(Provided information)
-----
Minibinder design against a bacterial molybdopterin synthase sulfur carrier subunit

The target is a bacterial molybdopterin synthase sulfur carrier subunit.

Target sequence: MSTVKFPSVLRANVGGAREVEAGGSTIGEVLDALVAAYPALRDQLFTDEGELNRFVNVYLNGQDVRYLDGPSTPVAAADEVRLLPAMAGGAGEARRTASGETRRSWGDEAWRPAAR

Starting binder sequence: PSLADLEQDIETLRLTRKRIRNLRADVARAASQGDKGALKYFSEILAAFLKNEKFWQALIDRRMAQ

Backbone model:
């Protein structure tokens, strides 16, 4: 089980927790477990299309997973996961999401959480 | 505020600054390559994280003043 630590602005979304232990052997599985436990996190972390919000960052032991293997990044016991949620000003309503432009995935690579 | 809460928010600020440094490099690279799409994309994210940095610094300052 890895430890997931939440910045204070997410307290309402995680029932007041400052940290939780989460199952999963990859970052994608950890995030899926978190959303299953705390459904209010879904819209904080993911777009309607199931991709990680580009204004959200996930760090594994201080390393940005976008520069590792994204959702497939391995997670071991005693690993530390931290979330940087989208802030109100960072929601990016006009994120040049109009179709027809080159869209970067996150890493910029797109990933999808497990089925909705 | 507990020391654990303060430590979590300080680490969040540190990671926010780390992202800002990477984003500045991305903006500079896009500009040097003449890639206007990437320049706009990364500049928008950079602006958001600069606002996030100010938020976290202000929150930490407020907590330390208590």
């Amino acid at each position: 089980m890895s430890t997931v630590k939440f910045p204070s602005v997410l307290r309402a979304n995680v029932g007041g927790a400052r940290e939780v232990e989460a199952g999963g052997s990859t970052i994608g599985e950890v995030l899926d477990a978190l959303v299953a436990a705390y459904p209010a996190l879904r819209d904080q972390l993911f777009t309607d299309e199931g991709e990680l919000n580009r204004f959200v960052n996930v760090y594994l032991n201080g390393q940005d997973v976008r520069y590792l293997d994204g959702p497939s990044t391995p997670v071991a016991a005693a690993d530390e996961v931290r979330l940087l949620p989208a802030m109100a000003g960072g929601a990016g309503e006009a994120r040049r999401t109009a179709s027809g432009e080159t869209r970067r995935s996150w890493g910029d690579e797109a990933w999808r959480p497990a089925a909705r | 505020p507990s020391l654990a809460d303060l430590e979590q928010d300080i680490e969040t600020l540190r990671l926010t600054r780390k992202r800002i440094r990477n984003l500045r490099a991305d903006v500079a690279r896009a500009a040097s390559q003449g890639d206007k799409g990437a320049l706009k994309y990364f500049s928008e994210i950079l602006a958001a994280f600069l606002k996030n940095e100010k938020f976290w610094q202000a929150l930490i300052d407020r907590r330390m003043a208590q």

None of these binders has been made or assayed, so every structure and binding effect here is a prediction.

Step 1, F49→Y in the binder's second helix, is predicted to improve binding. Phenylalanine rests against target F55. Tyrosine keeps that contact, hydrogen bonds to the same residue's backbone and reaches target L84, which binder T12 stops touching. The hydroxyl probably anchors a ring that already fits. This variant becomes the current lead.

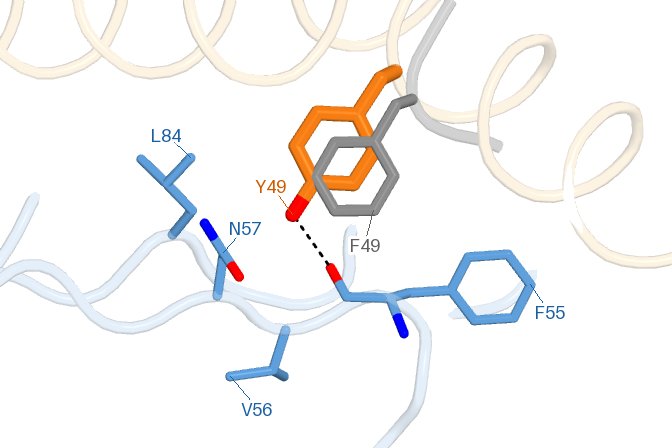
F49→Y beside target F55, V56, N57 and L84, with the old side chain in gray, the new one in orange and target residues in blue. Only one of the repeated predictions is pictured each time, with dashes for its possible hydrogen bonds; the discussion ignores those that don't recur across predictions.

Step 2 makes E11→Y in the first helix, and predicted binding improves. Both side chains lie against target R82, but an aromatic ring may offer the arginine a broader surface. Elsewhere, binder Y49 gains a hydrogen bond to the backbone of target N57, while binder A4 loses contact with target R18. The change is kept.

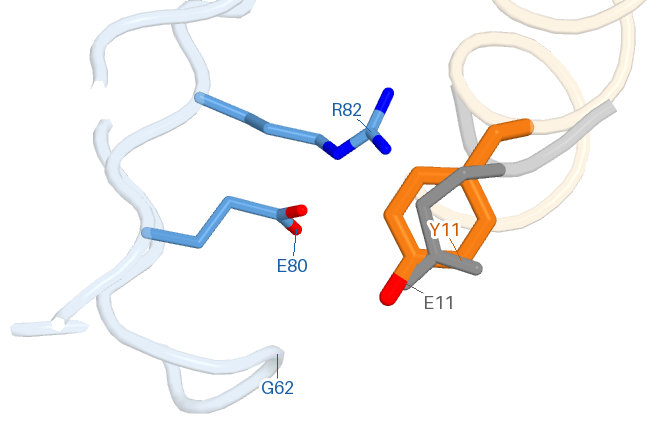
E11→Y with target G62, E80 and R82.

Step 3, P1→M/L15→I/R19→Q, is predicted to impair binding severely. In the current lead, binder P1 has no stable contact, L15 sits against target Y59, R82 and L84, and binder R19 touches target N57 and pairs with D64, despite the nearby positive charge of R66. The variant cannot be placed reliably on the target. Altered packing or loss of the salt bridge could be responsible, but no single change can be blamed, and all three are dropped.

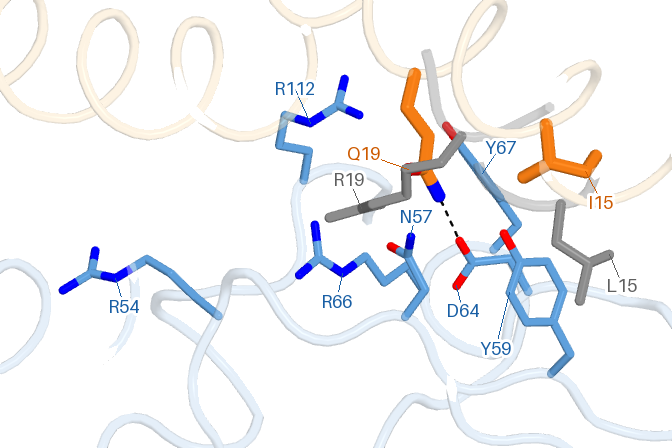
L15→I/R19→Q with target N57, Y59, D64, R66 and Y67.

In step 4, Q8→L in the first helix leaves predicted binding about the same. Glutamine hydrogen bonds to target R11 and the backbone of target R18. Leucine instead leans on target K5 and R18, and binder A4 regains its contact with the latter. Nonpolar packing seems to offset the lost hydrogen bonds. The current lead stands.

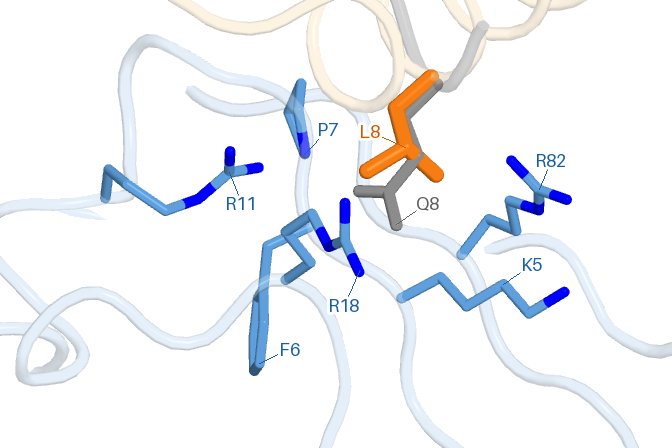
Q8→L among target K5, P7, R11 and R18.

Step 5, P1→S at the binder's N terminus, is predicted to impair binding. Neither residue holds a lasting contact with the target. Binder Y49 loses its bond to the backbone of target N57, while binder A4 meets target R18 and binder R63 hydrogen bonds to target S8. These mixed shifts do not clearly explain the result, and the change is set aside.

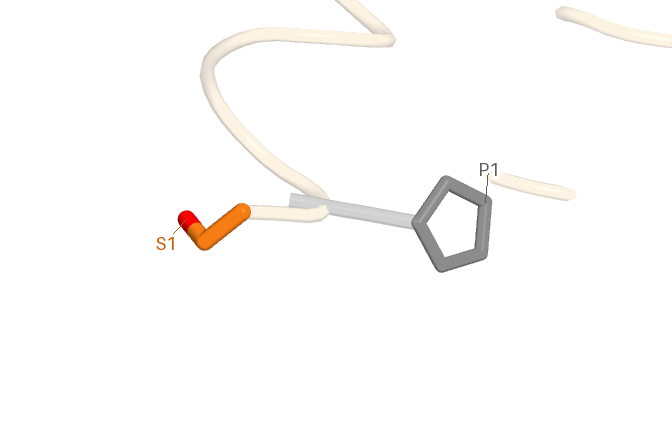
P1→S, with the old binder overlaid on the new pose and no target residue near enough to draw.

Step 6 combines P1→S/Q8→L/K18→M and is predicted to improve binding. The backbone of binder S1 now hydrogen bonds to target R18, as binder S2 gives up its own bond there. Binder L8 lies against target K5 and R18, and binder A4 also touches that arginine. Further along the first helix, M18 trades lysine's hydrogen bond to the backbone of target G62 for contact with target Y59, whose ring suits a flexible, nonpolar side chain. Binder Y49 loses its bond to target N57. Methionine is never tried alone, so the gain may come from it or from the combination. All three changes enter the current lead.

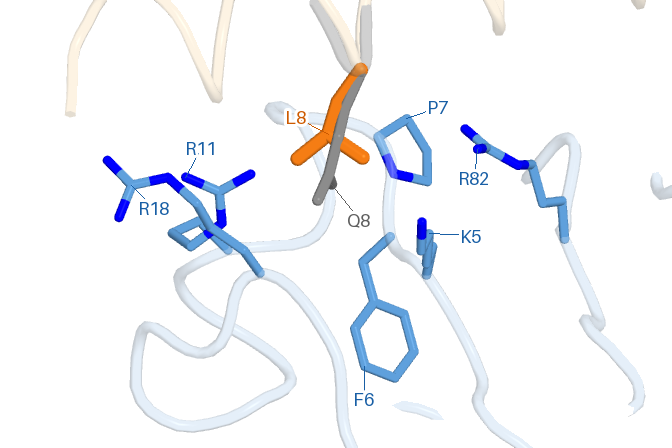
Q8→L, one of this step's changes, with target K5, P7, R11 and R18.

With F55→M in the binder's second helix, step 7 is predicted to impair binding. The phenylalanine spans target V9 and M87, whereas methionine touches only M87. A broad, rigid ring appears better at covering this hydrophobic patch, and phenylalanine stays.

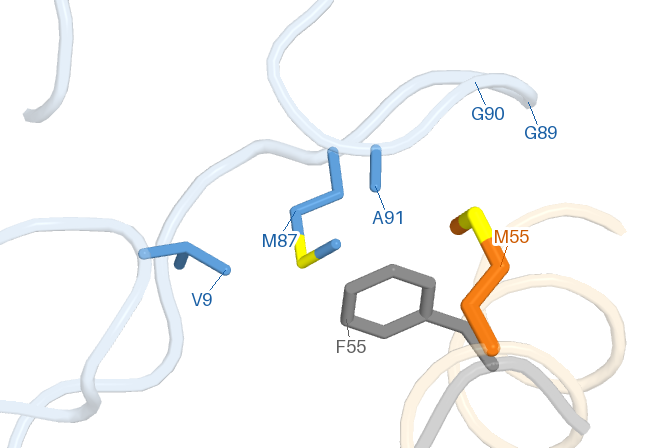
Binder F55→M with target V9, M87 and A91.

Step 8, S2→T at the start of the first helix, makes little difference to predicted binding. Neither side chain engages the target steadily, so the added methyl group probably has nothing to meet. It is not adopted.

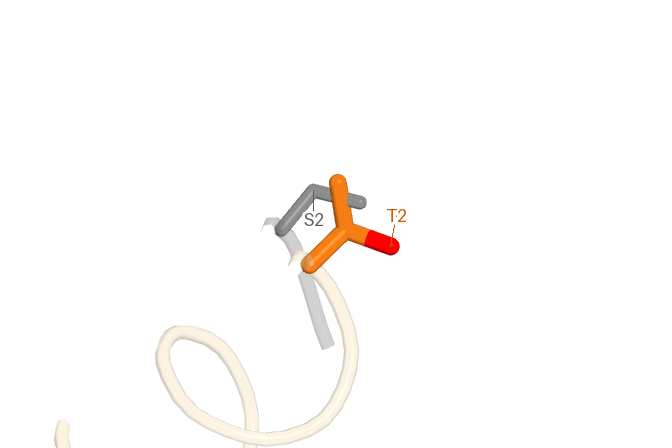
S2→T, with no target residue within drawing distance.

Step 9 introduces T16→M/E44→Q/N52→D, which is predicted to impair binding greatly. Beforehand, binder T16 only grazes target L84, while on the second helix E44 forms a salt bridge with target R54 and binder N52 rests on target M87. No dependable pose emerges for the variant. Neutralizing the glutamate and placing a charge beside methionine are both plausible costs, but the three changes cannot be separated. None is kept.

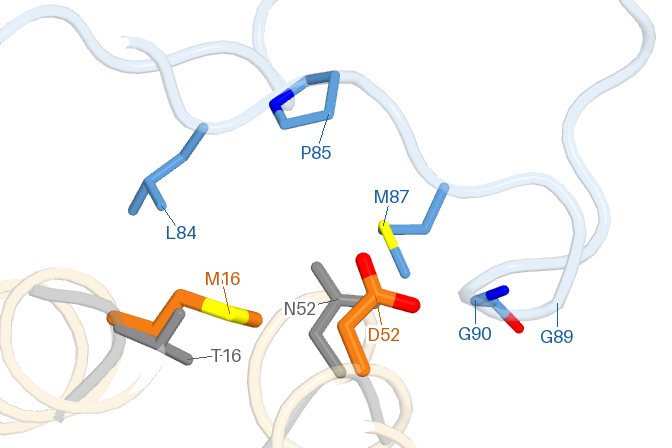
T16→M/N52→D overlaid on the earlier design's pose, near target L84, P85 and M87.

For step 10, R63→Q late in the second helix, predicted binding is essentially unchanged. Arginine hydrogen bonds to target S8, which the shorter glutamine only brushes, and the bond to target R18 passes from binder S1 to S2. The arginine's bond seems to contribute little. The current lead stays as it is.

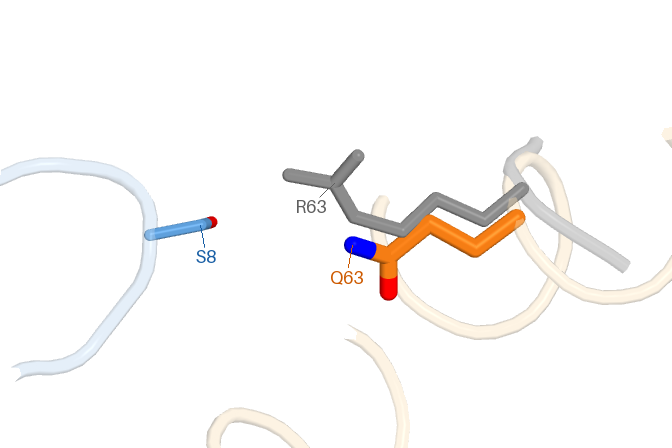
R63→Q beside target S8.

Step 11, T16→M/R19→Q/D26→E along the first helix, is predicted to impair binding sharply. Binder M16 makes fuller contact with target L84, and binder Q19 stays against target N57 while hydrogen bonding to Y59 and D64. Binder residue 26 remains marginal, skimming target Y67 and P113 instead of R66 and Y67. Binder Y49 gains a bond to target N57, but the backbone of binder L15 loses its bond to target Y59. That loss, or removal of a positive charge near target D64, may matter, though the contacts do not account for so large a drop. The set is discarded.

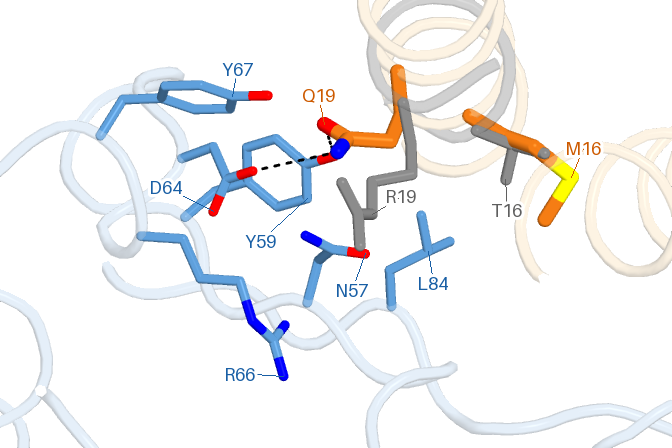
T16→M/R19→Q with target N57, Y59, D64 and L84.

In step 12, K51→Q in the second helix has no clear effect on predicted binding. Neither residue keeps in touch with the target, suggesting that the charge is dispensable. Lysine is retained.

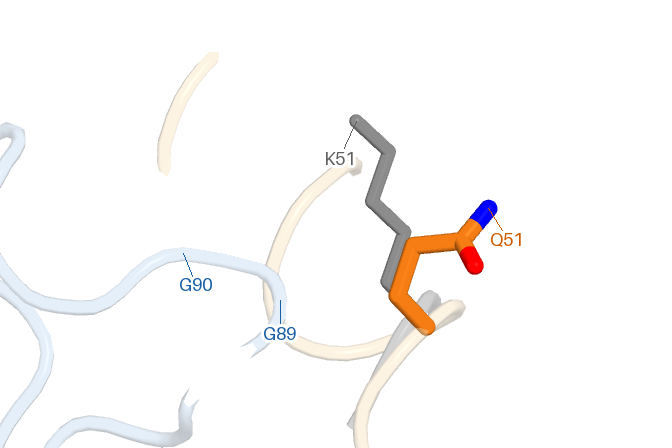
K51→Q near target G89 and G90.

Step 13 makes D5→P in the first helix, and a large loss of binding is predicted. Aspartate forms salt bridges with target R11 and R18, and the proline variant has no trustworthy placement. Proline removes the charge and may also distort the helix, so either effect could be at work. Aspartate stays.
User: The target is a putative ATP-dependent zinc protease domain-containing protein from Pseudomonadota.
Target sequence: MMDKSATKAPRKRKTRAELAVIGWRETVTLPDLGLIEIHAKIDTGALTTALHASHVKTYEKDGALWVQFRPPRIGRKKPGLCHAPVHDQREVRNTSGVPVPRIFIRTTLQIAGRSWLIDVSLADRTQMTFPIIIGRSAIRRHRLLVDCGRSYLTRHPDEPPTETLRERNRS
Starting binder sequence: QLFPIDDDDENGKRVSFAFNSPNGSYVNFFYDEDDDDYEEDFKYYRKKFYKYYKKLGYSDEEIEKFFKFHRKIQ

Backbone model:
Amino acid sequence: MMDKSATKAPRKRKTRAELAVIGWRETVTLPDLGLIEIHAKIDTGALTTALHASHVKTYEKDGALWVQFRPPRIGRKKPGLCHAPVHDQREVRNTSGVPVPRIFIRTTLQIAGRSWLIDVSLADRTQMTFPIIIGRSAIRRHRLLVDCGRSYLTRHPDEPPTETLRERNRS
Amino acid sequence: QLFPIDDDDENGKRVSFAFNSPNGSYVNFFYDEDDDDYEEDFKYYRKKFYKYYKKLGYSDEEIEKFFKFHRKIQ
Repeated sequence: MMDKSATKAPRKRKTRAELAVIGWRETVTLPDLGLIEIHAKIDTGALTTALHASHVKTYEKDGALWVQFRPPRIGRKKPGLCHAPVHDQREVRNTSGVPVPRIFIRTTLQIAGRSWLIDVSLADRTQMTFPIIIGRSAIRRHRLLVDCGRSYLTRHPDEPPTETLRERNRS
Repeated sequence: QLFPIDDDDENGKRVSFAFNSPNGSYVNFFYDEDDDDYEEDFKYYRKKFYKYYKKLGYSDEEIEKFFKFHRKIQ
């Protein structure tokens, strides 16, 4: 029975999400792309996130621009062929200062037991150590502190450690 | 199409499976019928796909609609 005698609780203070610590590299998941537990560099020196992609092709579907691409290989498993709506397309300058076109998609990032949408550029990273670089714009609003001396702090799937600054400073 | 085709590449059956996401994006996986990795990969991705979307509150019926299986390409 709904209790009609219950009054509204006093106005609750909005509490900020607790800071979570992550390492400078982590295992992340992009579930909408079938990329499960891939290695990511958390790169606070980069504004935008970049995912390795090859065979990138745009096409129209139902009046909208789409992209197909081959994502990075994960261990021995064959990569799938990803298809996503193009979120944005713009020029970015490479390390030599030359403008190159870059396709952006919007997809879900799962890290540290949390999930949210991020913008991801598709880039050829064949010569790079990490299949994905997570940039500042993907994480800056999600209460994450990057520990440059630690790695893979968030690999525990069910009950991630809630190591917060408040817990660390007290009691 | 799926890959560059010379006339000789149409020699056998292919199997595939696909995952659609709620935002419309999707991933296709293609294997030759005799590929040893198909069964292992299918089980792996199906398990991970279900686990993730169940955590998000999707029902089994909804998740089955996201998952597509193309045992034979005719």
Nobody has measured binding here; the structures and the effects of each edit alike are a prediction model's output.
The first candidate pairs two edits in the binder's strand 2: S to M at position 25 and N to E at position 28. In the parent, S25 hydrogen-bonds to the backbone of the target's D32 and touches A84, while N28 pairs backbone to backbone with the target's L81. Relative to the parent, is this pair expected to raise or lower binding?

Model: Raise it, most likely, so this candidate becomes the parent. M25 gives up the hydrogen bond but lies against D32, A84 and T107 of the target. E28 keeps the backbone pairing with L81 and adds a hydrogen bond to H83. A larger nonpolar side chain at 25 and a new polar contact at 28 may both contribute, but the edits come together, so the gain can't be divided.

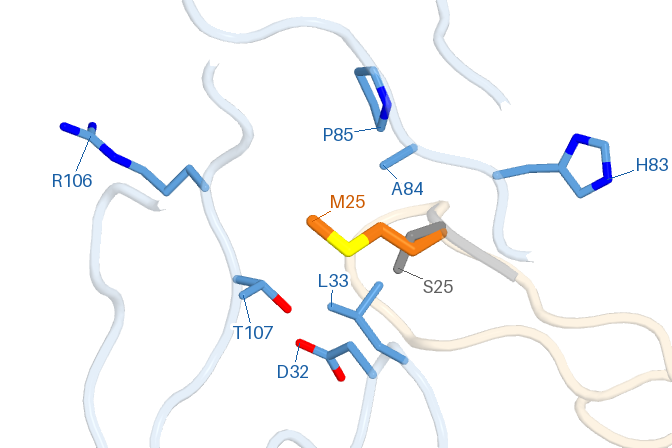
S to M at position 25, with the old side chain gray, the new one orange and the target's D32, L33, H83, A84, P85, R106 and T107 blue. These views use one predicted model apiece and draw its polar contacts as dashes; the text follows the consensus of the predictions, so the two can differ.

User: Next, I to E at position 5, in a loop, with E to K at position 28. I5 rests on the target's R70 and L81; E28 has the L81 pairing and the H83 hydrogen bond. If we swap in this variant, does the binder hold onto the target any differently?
-----
(Work to be completed) Precisely those lines above that run from the line with "R63→Q beside target S8." up to and including the line with "T16→M/R19→Q with target" are to be set down, with the pictures omitted.

(Reply to the task)
R63→Q beside target S8.

Step 11, T16→M/R19→Q/D26→E along the first helix, is predicted to impair binding sharply. Binder M16 makes fuller contact with target L84, and binder Q19 stays against target N57 while hydrogen bonding to Y59 and D64. Binder residue 26 remains marginal, skimming target Y67 and P113 instead of R66 and Y67. Binder Y49 gains a bond to target N57, but the backbone of binder L15 loses its bond to target Y59. That loss, or removal of a positive charge near target D64, may matter, though the contacts do not account for so large a drop. The set is discarded.

T16→M/R19→Q with target N57, Y59, D64 and L84.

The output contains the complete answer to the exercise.